=== The problem ===
Reading the records below, how many lines contain "groups"? Respond with a number and nothing else.

=== Data extracted from a collection ===

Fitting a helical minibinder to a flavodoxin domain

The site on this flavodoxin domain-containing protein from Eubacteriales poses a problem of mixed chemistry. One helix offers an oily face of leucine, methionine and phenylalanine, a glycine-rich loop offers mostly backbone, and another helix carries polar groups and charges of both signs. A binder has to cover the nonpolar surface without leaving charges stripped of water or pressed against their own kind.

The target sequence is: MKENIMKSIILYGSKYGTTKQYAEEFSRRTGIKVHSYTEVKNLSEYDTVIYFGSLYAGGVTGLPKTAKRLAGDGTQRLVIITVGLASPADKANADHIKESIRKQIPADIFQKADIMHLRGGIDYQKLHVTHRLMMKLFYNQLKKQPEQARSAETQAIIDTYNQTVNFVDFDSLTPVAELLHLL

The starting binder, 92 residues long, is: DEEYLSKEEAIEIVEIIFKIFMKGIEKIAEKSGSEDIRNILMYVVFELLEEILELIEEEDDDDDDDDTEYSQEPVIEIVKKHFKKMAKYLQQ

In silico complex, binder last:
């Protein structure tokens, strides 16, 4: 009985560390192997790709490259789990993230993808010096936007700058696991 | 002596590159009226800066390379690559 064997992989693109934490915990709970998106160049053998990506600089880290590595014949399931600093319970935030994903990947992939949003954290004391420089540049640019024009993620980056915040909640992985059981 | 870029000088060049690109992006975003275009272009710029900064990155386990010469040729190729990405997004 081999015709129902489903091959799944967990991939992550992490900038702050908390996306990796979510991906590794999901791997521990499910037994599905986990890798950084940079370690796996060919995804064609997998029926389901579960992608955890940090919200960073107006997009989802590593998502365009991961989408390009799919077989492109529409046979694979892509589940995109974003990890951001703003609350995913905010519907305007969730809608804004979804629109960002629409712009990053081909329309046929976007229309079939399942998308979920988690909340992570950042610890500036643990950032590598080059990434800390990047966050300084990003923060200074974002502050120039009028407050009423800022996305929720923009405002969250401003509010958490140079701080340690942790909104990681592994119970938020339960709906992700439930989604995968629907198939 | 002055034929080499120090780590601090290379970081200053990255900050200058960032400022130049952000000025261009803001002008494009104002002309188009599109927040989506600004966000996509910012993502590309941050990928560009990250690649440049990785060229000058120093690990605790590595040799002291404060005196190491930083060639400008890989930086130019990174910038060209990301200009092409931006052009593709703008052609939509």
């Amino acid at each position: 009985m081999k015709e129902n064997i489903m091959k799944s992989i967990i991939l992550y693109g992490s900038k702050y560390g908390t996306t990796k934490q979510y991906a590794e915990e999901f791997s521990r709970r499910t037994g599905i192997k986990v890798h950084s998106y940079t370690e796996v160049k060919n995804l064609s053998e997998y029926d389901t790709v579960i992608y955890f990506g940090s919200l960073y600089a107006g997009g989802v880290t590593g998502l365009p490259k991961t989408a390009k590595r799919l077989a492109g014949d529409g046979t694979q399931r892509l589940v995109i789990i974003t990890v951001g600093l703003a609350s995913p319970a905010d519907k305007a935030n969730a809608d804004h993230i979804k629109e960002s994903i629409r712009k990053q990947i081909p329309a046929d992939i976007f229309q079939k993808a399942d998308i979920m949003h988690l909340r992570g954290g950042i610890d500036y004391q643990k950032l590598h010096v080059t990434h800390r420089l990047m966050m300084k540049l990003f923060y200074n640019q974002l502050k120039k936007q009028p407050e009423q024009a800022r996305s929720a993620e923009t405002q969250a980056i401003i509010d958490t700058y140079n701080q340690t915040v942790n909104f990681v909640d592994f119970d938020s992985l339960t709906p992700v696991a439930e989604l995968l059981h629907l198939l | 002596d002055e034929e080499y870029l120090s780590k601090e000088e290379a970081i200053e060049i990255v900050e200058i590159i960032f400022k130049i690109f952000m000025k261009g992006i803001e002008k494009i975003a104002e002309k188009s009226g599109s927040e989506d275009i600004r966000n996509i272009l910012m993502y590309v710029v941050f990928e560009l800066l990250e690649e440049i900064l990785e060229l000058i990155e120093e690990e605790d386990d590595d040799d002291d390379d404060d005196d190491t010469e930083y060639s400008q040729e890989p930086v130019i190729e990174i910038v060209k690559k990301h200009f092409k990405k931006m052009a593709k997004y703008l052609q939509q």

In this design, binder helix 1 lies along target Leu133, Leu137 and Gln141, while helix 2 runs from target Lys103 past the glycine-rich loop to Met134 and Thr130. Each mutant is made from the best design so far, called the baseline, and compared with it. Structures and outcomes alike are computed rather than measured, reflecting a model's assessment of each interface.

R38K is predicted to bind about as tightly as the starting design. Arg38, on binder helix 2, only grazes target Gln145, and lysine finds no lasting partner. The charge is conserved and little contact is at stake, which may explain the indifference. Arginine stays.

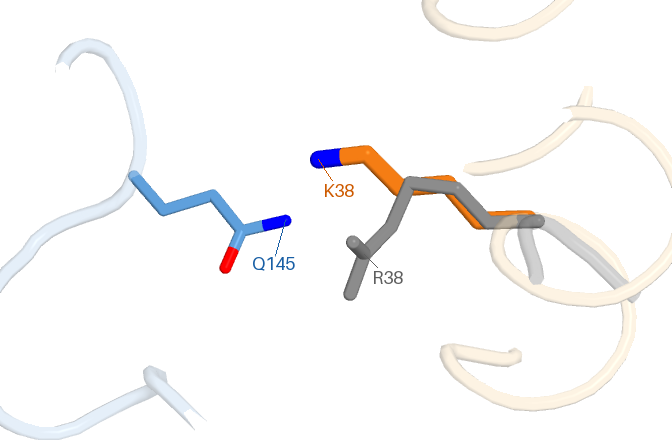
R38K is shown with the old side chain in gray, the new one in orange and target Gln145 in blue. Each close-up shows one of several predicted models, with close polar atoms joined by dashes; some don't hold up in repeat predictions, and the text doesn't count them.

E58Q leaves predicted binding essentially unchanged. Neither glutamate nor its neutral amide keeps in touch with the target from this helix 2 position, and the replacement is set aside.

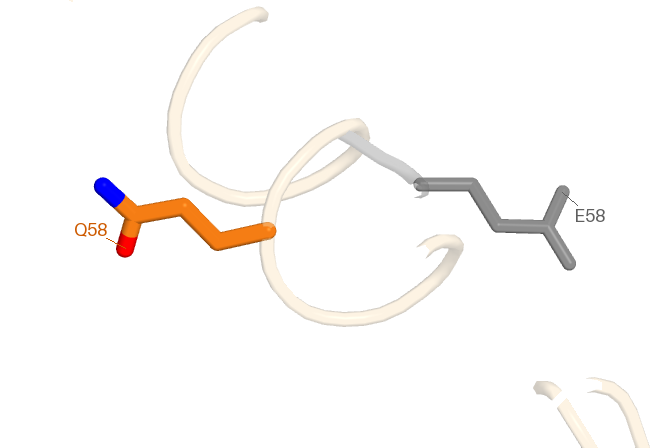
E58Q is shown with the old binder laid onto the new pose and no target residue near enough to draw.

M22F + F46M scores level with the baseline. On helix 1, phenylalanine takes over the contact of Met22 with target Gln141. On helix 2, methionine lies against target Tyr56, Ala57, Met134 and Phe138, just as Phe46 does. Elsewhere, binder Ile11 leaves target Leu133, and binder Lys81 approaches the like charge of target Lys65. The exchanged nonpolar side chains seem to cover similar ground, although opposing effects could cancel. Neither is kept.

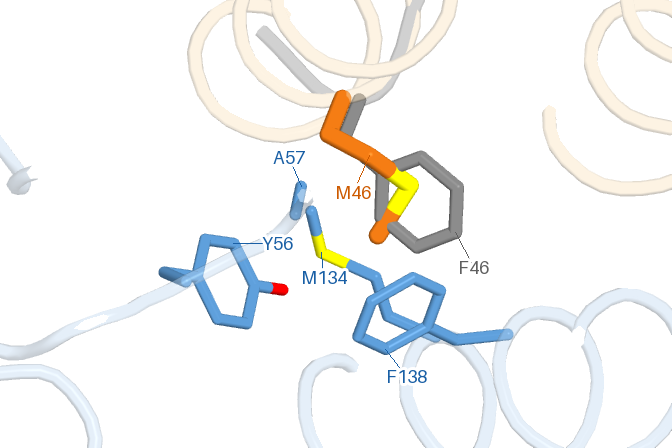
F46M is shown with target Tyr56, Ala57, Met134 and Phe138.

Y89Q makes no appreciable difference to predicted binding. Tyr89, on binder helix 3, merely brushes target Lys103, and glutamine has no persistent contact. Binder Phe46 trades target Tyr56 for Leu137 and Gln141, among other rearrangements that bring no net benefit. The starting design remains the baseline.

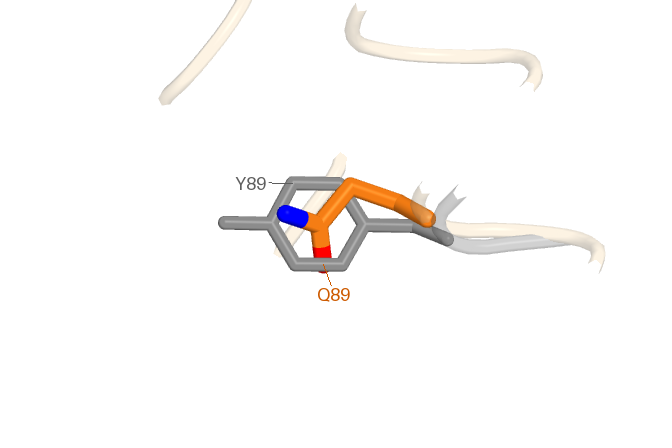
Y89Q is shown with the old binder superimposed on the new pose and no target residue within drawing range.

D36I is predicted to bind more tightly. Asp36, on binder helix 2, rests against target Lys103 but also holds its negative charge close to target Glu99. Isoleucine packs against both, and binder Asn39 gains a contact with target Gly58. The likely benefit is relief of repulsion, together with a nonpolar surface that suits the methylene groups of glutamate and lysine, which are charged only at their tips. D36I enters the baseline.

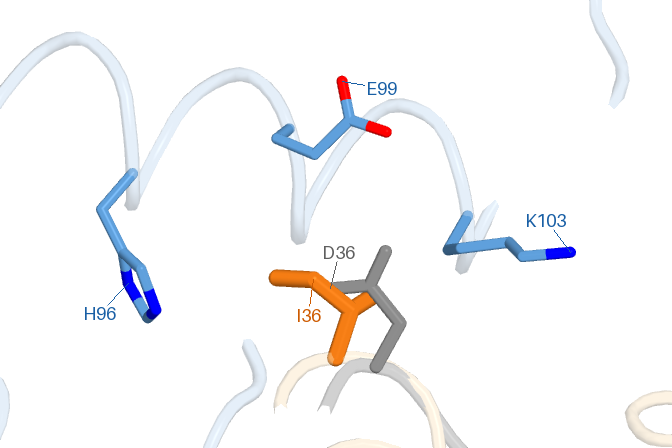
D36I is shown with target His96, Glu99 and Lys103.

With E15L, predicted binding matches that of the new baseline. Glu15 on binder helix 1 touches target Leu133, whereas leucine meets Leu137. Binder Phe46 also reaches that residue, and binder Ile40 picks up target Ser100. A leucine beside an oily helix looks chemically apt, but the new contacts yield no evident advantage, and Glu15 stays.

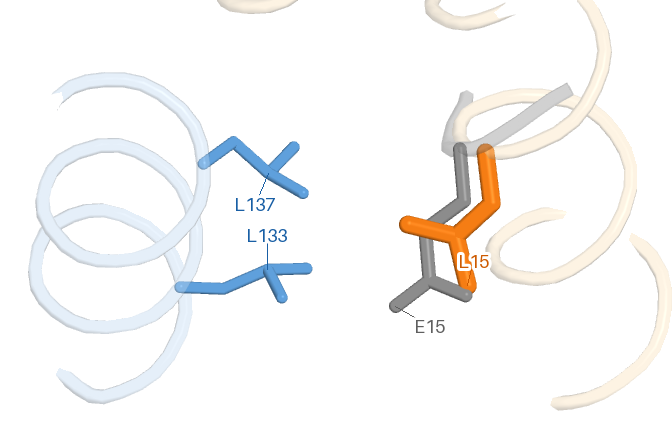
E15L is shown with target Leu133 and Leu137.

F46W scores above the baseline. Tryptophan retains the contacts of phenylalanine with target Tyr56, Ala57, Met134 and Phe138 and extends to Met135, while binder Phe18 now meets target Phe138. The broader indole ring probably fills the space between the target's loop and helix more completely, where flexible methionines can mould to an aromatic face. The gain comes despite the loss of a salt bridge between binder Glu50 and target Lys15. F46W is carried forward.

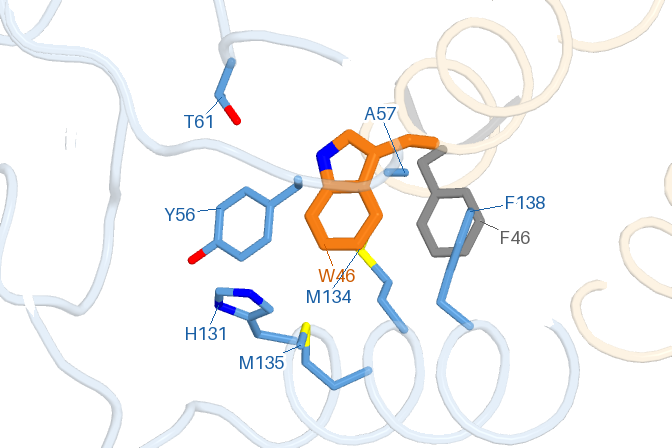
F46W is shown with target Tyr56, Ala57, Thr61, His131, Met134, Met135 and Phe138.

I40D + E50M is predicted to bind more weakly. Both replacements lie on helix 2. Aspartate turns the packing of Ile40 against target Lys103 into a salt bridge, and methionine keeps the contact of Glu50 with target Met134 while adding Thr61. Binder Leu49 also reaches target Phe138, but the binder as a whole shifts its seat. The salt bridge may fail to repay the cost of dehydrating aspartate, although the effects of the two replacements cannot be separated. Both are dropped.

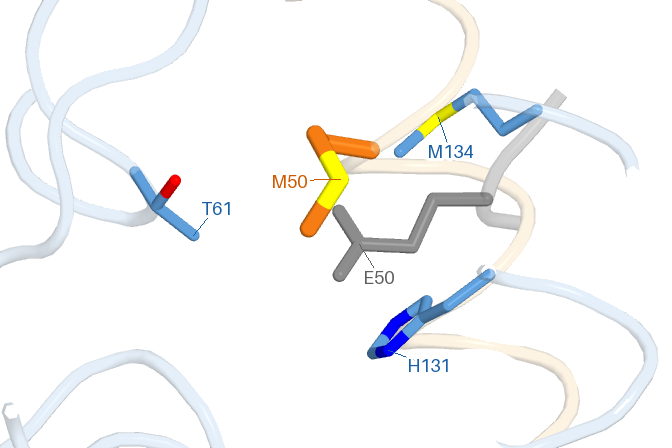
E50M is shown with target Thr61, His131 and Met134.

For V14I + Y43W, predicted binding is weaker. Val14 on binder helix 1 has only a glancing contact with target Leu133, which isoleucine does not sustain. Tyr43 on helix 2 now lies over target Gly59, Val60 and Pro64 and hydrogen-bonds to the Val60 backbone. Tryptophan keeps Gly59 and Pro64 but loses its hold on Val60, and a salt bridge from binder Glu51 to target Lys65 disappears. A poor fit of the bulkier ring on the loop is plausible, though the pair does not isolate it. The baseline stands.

=== Exercise result ===
2